╭─ AVAILABLE DATA

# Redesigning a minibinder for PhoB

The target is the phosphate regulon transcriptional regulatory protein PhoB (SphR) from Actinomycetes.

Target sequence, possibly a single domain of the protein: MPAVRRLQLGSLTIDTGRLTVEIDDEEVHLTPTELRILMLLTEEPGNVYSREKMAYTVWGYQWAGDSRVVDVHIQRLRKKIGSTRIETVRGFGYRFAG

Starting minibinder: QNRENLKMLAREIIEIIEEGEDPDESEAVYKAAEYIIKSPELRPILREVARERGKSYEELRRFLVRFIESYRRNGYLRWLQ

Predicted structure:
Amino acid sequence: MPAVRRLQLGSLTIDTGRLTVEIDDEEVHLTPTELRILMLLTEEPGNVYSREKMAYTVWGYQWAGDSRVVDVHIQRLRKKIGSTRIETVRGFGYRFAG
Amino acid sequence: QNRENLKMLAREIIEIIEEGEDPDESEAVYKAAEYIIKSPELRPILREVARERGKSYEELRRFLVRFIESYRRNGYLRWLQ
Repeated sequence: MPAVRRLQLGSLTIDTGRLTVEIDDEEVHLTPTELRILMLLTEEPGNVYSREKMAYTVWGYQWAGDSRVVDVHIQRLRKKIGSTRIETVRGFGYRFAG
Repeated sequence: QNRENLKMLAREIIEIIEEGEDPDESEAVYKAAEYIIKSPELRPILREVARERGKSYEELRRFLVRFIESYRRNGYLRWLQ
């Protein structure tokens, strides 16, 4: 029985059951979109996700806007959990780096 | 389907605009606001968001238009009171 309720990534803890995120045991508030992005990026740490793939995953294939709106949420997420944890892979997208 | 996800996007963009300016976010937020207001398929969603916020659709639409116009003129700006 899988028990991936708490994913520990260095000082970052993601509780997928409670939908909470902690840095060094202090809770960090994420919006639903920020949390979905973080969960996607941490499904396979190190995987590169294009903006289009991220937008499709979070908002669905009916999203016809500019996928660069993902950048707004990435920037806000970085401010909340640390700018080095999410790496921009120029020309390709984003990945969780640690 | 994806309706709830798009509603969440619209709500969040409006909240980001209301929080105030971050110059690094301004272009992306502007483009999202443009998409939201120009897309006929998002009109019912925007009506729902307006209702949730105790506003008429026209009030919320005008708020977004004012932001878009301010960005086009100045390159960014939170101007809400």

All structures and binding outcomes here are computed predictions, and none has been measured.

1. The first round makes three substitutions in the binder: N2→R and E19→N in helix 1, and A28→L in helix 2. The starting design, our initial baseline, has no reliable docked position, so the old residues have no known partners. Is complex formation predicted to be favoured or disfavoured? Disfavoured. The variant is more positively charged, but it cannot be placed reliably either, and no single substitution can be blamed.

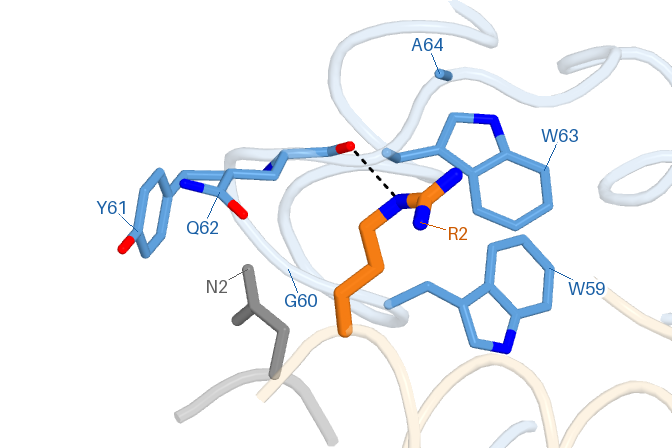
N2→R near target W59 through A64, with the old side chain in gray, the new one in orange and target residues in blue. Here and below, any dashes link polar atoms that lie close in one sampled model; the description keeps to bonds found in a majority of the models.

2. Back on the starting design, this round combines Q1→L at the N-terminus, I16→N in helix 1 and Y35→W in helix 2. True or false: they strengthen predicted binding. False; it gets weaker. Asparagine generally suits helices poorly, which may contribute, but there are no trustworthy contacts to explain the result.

╰─

**WORK TO COMPLETE**
Please return all lines from the records that hold the word "MPAVRRLQLGSLTIDTGRLTVEIDDEEVHLTPTELRILMLLTEEPGNVYSREKMAYTVWGYQWAGDSRVVDVHIQRLRKKIGSTRIETVRGFGYRFAG".

**EXERCISE RESULT**
Target sequence, possibly a single domain of the protein: MPAVRRLQLGSLTIDTGRLTVEIDDEEVHLTPTELRILMLLTEEPGNVYSREKMAYTVWGYQWAGDSRVVDVHIQRLRKKIGSTRIETVRGFGYRFAG
Amino acid sequence: MPAVRRLQLGSLTIDTGRLTVEIDDEEVHLTPTELRILMLLTEEPGNVYSREKMAYTVWGYQWAGDSRVVDVHIQRLRKKIGSTRIETVRGFGYRFAG
Repeated sequence: MPAVRRLQLGSLTIDTGRLTVEIDDEEVHLTPTELRILMLLTEEPGNVYSREKMAYTVWGYQWAGDSRVVDVHIQRLRKKIGSTRIETVRGFGYRFAG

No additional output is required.